=== Section Start ===
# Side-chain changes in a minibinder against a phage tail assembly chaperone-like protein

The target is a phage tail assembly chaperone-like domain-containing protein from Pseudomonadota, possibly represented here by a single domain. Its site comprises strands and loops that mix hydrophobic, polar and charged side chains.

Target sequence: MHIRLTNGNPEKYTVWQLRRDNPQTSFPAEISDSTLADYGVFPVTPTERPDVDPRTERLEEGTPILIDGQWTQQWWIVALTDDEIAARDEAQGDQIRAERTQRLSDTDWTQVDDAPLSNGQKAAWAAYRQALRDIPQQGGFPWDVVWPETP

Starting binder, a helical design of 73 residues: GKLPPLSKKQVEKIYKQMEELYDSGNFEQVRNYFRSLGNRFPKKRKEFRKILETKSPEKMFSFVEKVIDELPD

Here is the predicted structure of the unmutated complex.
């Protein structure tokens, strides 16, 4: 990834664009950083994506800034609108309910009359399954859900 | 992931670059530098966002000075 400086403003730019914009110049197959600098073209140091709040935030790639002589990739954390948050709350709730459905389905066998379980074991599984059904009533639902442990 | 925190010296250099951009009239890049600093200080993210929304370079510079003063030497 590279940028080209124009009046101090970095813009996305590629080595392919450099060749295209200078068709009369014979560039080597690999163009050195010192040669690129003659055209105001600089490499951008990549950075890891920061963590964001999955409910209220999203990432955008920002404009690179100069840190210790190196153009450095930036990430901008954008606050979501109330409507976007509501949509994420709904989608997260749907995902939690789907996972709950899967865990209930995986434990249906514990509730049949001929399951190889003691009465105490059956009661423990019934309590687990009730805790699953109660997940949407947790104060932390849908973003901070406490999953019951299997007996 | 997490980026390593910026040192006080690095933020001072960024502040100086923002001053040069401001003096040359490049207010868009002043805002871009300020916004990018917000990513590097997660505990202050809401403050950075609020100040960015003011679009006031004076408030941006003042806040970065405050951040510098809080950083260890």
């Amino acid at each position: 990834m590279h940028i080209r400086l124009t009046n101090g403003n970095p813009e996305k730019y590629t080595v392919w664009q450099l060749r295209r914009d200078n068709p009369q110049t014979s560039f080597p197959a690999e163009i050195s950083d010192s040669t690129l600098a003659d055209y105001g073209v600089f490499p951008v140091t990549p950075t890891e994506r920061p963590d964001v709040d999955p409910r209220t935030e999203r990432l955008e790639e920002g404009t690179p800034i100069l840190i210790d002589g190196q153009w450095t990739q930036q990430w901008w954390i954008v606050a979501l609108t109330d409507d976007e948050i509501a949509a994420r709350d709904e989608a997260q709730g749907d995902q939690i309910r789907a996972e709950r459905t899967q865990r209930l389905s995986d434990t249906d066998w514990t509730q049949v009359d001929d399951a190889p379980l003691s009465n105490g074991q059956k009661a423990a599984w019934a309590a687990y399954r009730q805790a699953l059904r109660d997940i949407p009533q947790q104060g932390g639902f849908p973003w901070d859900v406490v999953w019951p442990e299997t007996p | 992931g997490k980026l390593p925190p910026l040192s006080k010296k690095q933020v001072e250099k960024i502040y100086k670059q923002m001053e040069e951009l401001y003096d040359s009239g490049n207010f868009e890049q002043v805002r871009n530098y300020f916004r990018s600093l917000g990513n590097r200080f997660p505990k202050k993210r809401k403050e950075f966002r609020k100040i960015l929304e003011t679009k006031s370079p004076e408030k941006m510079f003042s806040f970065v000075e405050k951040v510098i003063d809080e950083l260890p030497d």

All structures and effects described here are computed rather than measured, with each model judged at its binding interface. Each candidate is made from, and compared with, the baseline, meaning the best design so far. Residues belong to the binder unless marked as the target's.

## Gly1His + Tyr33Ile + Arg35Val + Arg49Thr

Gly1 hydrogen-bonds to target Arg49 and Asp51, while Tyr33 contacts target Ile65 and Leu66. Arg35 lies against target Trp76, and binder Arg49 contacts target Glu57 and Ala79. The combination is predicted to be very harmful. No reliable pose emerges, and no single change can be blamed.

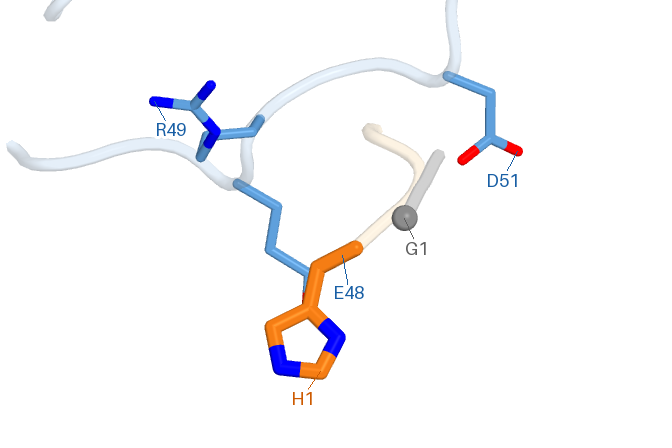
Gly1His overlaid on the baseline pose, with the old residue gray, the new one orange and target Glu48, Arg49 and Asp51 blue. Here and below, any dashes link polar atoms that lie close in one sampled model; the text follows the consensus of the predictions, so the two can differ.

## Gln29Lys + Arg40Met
=== Section End ===
=== Section Start ===
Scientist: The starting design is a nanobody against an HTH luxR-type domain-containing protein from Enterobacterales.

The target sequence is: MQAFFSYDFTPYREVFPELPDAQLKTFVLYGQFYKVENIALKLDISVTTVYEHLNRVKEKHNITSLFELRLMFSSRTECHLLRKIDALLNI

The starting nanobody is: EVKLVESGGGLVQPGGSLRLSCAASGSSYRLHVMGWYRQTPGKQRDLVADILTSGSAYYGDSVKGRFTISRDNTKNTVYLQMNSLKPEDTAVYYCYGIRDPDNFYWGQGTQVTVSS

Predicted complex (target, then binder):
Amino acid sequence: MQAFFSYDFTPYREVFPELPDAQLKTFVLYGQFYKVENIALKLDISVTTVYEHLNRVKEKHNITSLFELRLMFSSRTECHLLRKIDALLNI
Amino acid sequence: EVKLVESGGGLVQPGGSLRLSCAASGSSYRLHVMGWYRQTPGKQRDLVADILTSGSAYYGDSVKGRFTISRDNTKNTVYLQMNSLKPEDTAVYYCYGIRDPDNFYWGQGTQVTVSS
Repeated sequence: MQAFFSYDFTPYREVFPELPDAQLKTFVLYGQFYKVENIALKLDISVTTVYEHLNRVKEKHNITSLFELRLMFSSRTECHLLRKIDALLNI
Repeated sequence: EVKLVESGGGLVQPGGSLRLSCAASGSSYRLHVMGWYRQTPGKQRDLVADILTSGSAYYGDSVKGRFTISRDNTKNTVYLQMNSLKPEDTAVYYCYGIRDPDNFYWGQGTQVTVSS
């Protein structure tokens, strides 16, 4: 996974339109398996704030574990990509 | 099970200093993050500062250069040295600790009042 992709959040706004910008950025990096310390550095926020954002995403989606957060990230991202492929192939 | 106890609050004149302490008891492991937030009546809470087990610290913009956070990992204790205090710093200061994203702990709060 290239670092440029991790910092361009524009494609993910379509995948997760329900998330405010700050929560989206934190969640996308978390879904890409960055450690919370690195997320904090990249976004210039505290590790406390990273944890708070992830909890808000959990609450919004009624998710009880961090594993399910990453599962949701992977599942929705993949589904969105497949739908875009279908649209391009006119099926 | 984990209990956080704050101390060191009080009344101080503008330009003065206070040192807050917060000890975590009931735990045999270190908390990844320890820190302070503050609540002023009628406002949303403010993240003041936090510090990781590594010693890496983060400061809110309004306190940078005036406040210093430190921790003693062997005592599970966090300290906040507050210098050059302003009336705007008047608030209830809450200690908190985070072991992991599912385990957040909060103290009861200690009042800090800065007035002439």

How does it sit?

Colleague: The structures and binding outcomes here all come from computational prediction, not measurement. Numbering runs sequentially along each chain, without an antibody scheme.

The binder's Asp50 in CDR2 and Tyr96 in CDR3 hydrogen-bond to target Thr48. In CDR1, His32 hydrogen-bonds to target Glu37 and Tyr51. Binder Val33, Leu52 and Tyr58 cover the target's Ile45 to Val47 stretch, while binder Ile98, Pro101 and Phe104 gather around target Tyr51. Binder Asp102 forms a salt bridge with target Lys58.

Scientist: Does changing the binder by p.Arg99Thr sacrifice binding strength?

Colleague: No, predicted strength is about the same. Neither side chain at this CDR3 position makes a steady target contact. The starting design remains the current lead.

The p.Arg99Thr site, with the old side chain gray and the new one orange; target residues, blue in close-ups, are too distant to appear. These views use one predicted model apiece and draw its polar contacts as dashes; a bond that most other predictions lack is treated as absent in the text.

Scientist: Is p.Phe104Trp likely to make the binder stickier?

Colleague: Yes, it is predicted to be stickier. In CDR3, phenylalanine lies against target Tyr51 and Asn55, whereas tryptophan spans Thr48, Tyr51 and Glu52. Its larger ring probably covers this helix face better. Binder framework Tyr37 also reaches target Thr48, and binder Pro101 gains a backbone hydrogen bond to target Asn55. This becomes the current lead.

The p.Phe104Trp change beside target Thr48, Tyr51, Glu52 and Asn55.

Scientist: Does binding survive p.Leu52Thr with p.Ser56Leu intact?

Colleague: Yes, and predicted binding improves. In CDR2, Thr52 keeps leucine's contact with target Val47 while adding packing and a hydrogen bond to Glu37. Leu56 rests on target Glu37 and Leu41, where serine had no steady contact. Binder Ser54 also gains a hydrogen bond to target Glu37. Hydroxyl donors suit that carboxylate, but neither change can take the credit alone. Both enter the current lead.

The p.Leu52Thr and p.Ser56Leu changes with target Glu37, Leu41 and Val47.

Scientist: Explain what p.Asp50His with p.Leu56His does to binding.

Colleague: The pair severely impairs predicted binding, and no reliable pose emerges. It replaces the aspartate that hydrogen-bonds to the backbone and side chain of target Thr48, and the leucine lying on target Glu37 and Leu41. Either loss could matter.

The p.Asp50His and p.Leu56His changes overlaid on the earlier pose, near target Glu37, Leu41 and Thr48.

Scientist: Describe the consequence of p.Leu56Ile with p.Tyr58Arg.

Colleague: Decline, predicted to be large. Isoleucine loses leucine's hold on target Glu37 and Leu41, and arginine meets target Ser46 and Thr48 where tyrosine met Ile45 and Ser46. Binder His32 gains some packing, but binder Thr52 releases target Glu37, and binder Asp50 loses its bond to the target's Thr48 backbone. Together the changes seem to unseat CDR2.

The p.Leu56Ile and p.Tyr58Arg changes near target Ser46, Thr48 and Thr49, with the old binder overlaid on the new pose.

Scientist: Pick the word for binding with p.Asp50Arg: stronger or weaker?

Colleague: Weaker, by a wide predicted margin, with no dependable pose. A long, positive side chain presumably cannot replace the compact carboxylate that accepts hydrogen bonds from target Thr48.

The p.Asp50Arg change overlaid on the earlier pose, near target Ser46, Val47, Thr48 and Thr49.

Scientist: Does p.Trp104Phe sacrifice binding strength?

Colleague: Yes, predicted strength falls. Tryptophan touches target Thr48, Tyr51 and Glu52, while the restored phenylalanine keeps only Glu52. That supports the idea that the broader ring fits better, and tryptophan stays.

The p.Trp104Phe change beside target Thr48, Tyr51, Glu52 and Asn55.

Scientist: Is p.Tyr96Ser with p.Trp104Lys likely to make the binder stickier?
=== Section End ===
Please show all lines from the entries that contain the word "carboxylate".

Colleague: Yes, and predicted binding improves. In CDR2, Thr52 keeps leucine's contact with target Val47 while adding packing and a hydrogen bond to Glu37. Leu56 rests on target Glu37 and Leu41, where serine had no steady contact. Binder Ser54 also gains a hydrogen bond to target Glu37. Hydroxyl donors suit that carboxylate, but neither change can take the credit alone. Both enter the current lead.
Colleague: Weaker, by a wide predicted margin, with no dependable pose. A long, positive side chain presumably cannot replace the compact carboxylate that accepts hydrogen bonds from target Thr48.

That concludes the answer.